Friday, December 11, 2015

This week in Rails: GZipped Asset, API error responses and more!

Posted by vipulnsward

Hello everyone! 🌨

This is Vipul, bringing you the latest from Rails.

P.S: Here’s something for all those at RubyKaigi 🍣. Enjoy!

This Week’s Rails Contributors

This week 26 fabulous people contributed to Rails, including 6 first-time contributors! Check out the list of issues if you’d like to help out as well.

Sprockets: Reintroduce gzip file generation

GZip file generation was taken out last year from sprockets. This change re-introduces compressed file generation and parallel file writing, which is useful for web servers that don’t support gzipping static assets. This is pretty useful if you are on a service like Heroku.

New Stuff

Introduce after_{create,update,delete}_commit callbacks

New shortcuts were added to after_commit .. on: :action.

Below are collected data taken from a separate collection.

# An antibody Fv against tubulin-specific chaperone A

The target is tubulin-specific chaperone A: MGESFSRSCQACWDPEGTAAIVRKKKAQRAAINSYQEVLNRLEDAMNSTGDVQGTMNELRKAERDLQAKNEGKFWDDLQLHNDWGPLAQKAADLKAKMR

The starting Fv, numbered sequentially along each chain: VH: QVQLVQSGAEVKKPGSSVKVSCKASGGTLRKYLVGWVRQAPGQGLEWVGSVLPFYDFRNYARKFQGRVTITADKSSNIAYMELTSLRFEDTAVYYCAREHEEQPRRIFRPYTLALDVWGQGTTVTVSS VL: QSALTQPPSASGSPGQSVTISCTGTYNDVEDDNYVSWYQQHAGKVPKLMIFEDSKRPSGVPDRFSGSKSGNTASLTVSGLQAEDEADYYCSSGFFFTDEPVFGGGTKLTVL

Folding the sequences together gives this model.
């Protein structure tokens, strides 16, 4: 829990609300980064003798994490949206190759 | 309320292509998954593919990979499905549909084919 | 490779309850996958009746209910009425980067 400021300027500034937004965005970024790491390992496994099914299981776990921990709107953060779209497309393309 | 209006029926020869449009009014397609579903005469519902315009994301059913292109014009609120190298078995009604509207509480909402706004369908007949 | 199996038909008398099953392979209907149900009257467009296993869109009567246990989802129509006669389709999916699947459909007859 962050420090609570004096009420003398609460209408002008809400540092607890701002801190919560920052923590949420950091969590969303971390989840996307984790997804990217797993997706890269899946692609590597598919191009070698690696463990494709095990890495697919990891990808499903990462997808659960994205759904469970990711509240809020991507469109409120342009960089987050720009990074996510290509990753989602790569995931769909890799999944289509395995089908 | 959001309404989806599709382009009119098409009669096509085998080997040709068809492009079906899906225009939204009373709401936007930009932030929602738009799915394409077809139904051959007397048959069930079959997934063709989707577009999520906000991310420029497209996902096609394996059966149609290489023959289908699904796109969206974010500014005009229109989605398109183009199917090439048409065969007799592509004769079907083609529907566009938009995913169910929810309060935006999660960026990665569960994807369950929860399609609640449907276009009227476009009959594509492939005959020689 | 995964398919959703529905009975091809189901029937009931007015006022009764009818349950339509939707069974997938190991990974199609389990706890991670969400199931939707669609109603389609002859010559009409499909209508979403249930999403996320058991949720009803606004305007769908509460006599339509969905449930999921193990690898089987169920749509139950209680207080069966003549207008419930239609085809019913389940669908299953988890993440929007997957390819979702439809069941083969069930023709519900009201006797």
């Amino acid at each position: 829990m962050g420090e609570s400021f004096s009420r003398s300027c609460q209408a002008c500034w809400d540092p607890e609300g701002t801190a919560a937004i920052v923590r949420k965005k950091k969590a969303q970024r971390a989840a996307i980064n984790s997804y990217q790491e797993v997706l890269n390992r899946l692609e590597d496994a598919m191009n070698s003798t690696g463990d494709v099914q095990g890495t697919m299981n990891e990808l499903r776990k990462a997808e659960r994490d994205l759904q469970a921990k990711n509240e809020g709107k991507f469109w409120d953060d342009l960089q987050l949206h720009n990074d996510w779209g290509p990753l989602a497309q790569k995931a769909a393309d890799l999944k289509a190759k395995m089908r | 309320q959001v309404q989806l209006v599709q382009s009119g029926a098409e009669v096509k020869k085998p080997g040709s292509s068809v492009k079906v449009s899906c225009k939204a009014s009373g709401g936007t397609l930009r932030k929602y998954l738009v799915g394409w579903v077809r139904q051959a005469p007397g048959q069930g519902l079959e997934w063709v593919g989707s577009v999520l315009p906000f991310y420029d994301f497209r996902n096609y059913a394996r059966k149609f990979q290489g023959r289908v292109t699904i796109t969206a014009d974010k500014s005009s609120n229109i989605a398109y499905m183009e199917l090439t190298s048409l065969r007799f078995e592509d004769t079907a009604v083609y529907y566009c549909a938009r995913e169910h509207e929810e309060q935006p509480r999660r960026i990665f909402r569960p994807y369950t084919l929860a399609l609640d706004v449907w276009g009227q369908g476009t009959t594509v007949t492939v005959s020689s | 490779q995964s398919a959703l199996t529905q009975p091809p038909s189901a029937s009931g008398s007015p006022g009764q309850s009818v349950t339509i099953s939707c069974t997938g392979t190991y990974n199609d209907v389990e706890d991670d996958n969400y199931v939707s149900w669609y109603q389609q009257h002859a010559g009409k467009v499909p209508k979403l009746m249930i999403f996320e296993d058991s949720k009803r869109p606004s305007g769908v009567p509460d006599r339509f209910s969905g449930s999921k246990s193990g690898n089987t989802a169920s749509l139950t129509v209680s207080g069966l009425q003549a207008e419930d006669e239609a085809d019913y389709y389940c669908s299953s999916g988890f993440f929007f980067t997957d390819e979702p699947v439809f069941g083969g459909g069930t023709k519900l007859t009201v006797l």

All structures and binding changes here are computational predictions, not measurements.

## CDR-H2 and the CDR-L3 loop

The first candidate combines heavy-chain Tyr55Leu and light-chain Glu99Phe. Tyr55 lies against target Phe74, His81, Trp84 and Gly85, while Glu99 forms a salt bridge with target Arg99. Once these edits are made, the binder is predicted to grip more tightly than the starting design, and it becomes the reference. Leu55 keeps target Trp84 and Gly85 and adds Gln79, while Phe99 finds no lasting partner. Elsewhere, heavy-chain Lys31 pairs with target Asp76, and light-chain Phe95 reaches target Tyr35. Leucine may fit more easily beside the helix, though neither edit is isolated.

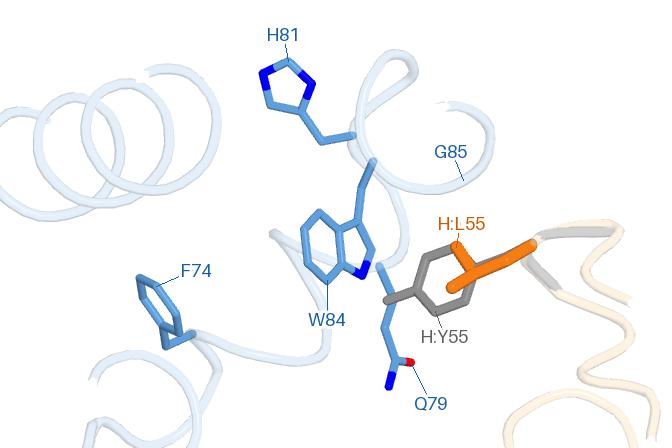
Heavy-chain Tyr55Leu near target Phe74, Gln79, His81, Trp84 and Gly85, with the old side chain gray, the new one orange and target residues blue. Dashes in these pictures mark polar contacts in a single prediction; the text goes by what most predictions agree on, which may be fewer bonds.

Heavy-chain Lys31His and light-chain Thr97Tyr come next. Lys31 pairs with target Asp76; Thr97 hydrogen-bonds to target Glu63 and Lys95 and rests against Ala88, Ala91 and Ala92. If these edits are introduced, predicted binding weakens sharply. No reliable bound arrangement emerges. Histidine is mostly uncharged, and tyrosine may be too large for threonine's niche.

For example, after_commit :add_to_index_later, on: :create can now be written as after_create_commit :add_to_index_later.

Improved

Rails API: Ability to return error responses in json format in development

Previously error pages are always being delivered in html pages in development mode, which is not handy when you would like to view json responses. This change adds support for viewing errors in json format. It also makes sure that when requesting resources like post/1.json, when error occurs, it returns json response based on json format in url, unlike previously used html format.

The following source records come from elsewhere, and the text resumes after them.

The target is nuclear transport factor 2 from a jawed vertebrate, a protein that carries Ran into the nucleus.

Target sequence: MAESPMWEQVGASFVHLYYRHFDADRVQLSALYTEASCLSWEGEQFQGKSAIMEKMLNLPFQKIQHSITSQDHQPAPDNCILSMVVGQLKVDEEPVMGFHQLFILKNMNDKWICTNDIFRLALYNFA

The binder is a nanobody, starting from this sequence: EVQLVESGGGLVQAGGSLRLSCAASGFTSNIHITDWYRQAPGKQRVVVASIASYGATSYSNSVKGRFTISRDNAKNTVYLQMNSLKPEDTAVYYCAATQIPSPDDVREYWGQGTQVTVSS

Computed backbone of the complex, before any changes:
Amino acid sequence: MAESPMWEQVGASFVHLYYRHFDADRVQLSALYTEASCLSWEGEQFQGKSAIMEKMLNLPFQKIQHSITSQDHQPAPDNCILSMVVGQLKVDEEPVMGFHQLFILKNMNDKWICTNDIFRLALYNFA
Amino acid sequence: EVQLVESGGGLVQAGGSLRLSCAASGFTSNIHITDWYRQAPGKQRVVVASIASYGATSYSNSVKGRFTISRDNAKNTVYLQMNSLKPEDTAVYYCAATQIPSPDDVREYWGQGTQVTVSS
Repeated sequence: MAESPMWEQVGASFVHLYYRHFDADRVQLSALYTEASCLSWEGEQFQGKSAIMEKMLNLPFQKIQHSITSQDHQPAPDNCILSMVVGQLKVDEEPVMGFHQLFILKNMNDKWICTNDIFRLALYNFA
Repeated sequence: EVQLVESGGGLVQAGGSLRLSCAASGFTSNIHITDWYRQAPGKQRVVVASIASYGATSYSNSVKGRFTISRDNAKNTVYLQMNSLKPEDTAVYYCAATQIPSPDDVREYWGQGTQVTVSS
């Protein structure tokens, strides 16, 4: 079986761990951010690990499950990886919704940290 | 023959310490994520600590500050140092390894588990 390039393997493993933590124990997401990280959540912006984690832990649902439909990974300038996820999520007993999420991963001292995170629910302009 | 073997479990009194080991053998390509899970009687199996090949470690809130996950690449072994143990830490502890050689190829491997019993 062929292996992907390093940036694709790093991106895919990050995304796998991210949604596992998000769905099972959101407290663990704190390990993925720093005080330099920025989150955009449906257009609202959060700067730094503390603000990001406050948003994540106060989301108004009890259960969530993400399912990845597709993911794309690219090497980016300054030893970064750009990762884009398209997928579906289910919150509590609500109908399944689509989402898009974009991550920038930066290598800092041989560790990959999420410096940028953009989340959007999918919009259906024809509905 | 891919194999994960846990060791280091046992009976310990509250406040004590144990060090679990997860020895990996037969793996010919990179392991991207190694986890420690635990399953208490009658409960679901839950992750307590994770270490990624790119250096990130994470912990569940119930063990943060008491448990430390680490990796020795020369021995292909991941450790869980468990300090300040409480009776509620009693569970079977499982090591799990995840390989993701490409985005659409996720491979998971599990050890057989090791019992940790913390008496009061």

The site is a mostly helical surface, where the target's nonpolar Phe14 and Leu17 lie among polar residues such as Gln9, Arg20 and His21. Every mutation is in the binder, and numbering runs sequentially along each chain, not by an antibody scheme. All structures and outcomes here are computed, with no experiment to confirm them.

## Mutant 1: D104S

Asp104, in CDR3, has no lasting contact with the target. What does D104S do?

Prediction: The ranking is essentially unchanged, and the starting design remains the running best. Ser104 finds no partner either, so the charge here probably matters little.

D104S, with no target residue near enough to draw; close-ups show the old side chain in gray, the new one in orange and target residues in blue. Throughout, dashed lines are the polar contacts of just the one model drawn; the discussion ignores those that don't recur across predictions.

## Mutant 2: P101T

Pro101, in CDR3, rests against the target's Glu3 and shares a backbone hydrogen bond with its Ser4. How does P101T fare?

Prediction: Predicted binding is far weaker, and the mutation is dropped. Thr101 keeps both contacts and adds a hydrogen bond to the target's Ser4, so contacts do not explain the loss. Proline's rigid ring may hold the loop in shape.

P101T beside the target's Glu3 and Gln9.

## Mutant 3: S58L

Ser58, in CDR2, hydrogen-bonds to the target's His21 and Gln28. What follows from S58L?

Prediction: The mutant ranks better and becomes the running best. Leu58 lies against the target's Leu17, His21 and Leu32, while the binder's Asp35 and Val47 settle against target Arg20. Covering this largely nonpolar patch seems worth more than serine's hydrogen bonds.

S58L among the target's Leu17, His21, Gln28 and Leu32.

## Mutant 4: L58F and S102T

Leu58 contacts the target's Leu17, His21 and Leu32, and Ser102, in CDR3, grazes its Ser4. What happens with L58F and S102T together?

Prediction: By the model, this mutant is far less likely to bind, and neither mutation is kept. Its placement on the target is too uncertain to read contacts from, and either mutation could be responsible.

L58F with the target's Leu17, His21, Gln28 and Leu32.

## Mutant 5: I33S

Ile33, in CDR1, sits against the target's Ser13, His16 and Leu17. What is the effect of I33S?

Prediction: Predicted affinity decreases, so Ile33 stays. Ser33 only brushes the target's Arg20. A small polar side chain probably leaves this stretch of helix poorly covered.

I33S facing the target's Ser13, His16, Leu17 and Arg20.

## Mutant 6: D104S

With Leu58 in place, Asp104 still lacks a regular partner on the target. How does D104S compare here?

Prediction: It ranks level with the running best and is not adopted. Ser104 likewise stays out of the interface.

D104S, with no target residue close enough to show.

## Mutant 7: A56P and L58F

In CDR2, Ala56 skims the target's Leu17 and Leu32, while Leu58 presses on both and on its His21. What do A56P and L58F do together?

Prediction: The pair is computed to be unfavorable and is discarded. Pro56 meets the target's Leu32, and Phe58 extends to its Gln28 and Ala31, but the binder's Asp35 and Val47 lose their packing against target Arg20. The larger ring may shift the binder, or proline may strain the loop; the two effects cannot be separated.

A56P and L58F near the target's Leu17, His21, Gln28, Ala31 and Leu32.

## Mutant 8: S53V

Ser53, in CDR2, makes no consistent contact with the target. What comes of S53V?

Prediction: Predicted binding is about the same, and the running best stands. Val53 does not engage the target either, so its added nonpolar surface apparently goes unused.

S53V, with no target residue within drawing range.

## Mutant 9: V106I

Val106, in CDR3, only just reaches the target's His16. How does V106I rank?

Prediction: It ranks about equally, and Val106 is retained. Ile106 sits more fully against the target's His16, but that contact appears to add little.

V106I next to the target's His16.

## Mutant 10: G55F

Changed the protect_from_forgery prepend default to false

protect_from_forgery will now be inserted into the callback chain at the point it is called in the application. This is useful for cases where you want to protect_from_forgery after you perform required authentication callbacks or other callbacks that are required to run after forgery protection.

If needed, you can use protect_from_forgery prepend: true to always run protect_from_forgery before others.

request_forgery_protection initializer is removed from Rails API

Usually in Rails API, you would not use protect_from_forgery, by default. The initializer to add this option- request_forgery_protection is now removed if you are creating an API.

Fixed

Subscribing to notifications while inside the instrumented section.

Previously if we tried to do

ActiveSupport::Notifications.instrument('foo') do
  ActiveSupport::Notifications.subscribe('foo') {}
end

it would create an error, because for the subscribe inside block, the dynamic subscription does not yet exist. This change make sure that subscriptions inside instrumentation get notified as well.

Add redirection path in the error message of assert_response if response is :redirect

Previously, if assert_response was checking for any non-redirect response like :success and actual response was a :redirect then, the error message displayed was like - Expected response to be a <success>. This change, now shows the redirected path in error response as - Expected response to be a <success>, but was a redirect to <http://test.host/posts/lol>

Wrapping Up

That’s all for This week in Rails. As always, there are many more changes than we have room to cover here, but feel free to check them out yourself.